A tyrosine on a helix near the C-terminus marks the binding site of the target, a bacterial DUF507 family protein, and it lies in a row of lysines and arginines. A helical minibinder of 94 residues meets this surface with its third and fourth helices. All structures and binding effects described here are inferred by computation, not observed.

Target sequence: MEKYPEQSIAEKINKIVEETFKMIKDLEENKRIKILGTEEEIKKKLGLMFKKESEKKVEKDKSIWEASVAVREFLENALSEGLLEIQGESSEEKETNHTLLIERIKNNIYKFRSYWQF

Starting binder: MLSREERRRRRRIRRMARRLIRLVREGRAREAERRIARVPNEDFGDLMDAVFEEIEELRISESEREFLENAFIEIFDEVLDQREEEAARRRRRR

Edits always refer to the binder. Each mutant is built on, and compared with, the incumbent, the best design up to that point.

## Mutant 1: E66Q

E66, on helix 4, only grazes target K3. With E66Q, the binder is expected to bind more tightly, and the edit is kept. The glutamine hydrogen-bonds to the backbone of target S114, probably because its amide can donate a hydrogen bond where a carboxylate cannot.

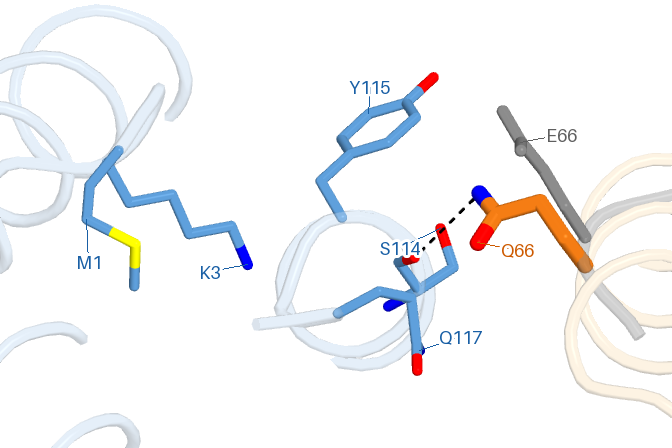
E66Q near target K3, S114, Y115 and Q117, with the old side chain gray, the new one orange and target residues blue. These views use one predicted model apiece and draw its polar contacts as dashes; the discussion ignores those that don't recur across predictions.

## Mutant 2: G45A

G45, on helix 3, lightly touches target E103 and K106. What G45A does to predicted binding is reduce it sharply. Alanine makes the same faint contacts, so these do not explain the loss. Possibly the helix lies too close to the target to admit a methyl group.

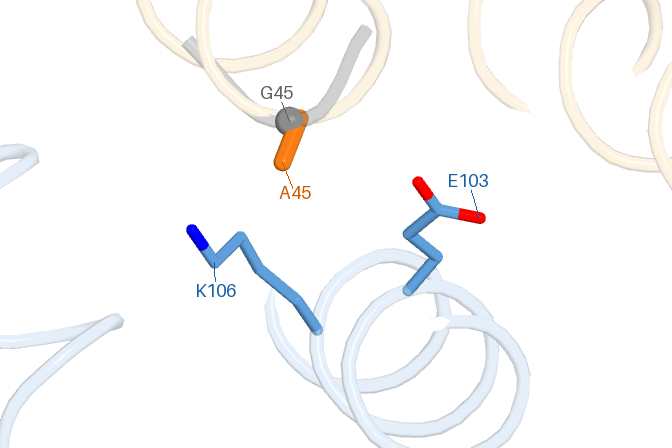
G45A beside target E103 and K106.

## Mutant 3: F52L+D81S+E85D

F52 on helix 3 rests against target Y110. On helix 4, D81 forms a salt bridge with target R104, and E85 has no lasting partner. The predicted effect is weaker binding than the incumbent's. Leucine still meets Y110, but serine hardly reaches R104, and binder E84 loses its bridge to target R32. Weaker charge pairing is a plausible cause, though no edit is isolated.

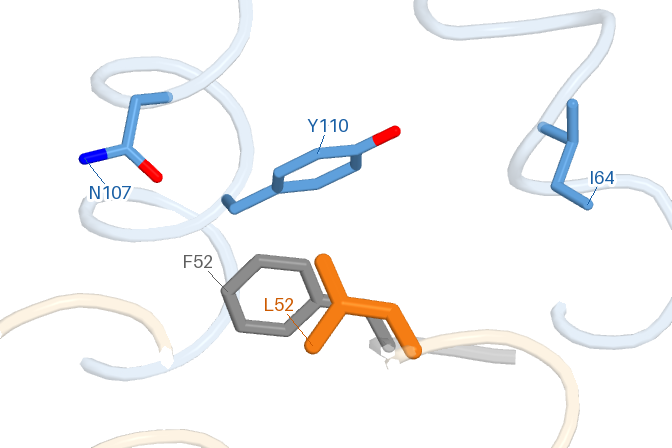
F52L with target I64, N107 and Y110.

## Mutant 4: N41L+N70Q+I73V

= = = = = = =

• _Task statement_: Check each line of the listing for "near", and copy the ones that hold it.

• _Completed task_:
A tyrosine on a helix near the C-terminus marks the binding site of the target, a bacterial DUF507 family protein, and it lies in a row of lysines and arginines. A helical minibinder of 94 residues meets this surface with its third and fourth helices. All structures and binding effects described here are inferred by computation, not observed.
E66Q near target K3, S114, Y115 and Q117, with the old side chain gray, the new one orange and target residues blue. These views use one predicted model apiece and draw its polar contacts as dashes; the discussion ignores those that don't recur across predictions.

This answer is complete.